Directed by Sean Byrne, Dangerous Animals takes an unexpected approach to the genre. The film opens with a jolt. The eccentric Tucker (played with chilling conviction by Jai Courtney), owner of ‘Tucker’s Experience’, a rusted-out shark-cage diving operation, reveals himself to be far more dangerous than the creatures he reveres. A survivor of a great white attack, Tucker has developed an unsettling devotion to the animals. When he suddenly and brutally murders a tourist at sea and abducts another, the movie wastes no time showing us exactly what kind of monster we are dealing with. The violence is fast, shocking, and disturbingly precise. It is the work of a man well-practised in killing.

After the memorable opening, the story shifts to Zephyr (Hassie Harrison), an American surfer who is equal parts stoic and resourceful, as demonstrated when she steals a tub of Ben & Jerry’s hidden inside a cheaper slushie. She meets Moses (Josh Heuston), a young real estate agent stranded with a flat battery, asking her for a jump start. At first, Zephyr refuses, but he spots her ice-cream theft and he uses it as leverage for her help. The pair quickly discover a shared love of surfing, and what begins as a flirtatious exchange turns into spending the night together, and while for Zephyr it seems to feel casual, it is clear Moses is smitten.

In the early hours of the morning, Zephyr heads out to surf, unknowingly borrowing a fin key from Tucker, a seemingly insignificant decision that proves catastrophic. The score builds perfectly here, heightening the unease and signalling that calm waters are about to give way to something far darker.

Zephyr wakes to find herself handcuffed to a bed aboard Tucker’s decrepit boat, alongside terrified British tourist, Heather (Ella Newton), who witnessed the earlier killing.

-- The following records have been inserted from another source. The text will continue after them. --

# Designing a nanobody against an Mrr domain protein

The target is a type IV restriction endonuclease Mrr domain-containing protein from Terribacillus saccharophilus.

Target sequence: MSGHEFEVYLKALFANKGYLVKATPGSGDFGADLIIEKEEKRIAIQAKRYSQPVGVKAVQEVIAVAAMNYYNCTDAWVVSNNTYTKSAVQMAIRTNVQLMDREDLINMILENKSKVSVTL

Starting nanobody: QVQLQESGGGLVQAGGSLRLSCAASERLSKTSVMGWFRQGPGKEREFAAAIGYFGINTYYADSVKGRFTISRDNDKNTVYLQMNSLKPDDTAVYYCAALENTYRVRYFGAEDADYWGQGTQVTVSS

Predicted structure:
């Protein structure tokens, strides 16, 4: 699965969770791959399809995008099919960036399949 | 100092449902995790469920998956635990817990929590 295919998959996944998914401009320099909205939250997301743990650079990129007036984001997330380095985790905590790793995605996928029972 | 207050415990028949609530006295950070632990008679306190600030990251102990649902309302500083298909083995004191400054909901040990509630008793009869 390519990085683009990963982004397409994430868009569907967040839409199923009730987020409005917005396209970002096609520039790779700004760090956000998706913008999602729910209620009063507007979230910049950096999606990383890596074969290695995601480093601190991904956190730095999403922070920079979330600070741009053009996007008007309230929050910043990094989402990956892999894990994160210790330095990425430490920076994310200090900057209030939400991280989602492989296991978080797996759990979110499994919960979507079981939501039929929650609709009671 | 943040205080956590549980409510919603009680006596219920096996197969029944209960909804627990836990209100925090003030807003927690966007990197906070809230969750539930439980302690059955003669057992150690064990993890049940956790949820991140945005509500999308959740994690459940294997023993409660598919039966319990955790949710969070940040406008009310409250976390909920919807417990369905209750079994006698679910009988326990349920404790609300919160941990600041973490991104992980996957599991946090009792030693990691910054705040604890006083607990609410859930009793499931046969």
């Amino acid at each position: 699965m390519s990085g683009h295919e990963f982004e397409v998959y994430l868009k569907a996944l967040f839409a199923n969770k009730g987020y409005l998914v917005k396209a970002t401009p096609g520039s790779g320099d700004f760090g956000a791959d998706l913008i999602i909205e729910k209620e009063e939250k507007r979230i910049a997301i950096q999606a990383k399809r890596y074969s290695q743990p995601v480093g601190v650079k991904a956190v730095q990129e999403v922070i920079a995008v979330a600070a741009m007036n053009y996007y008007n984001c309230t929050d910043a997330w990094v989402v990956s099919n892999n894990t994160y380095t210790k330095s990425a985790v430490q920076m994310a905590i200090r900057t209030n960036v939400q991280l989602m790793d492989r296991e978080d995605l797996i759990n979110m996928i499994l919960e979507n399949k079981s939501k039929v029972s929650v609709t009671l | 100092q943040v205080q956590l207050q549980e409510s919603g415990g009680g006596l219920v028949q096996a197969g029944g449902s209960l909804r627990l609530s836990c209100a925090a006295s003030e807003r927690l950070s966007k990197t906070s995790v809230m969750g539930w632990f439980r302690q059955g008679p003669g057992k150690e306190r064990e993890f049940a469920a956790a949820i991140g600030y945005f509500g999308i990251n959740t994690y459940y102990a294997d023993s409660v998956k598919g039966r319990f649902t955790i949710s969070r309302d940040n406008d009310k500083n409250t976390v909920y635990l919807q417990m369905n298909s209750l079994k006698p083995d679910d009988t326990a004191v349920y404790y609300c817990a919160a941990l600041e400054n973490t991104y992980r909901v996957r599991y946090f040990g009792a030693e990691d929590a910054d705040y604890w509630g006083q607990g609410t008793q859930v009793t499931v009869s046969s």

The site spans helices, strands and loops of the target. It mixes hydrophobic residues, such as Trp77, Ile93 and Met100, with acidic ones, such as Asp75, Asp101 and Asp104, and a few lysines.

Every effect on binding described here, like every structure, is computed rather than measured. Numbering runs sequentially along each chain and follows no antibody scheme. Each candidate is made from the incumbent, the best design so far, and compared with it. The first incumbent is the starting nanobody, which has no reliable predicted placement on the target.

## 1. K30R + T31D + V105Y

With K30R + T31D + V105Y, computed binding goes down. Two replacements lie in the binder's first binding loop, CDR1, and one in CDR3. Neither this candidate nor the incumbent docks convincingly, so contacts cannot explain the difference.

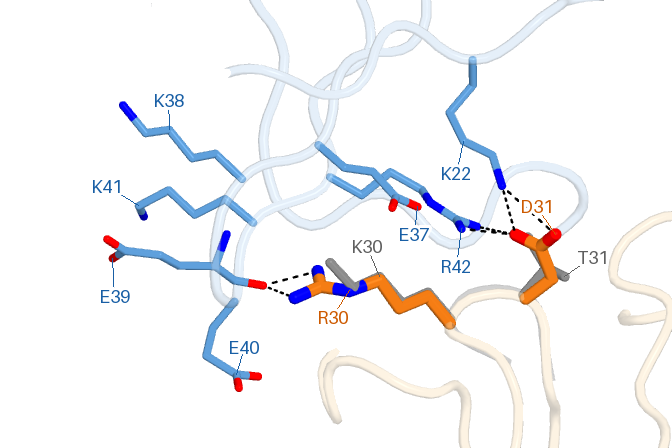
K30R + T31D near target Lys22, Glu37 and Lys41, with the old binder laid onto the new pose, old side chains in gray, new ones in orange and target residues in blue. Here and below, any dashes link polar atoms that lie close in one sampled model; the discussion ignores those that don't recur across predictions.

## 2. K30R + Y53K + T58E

What unfolds is very much a survival story, one made even more horrifying when we learn Tucker’s preferred method of execution is feeding his victims to sharks while filming the ordeal for his own grim entertainment.

At a taut 98 minutes, the film is perfectly paced. It is lean and intense. Byrne’s use of shark imagery (mercifully avoiding cheap CGI) sets Dangerous Animals apart from the deluge of low-budget entries in the genre. In its extremity, the film makes a pointed statement; that humans, not sharks, are the most dangerous animals of all. Some of the most powerful moments come when the sharks do not attack.

Of course, a few familiar genre tropes surface including Zephyr’s final quip; a callback to an earlier conversation with Moses that feels a touch contrived. It is hard to imagine anyone who has endured such trauma mustering a snappy one-liner. Still, by that point the audience is firmly in her corner, willing her to survive against impossible odds.

Zephyr is a strong female lead, capable and composed. Her survival depends on grit and ingenuity. Is she entirely realistic? Perhaps not, but in a film like this, realism is not so much the point.

Jai Courtney is outstanding as Tucker, delivering a most unsettling performance. He captures the character’s deranged nature with unnerving ease, especially during a darkly funny dance sequence that is destined to become an internet favourite. In the wrong hands, this film could have tipped into camp absurdity, but Courtney’s performance keeps it genuinely frightening.

Movies set primarily on boats can easily feel claustrophobic, yet Dangerous Animals balances confinement with breathtaking shots of open ocean, making the setting feel both beautiful and perilous.

Dangerous Animals is a gripping reinvention of the shark movie; tense, stylish and bolstered by a killer score. Anchored by Jai Courtney’s chilling performance, this is the kind of film that proves Australia continues to deliver some of the most exciting cinema around.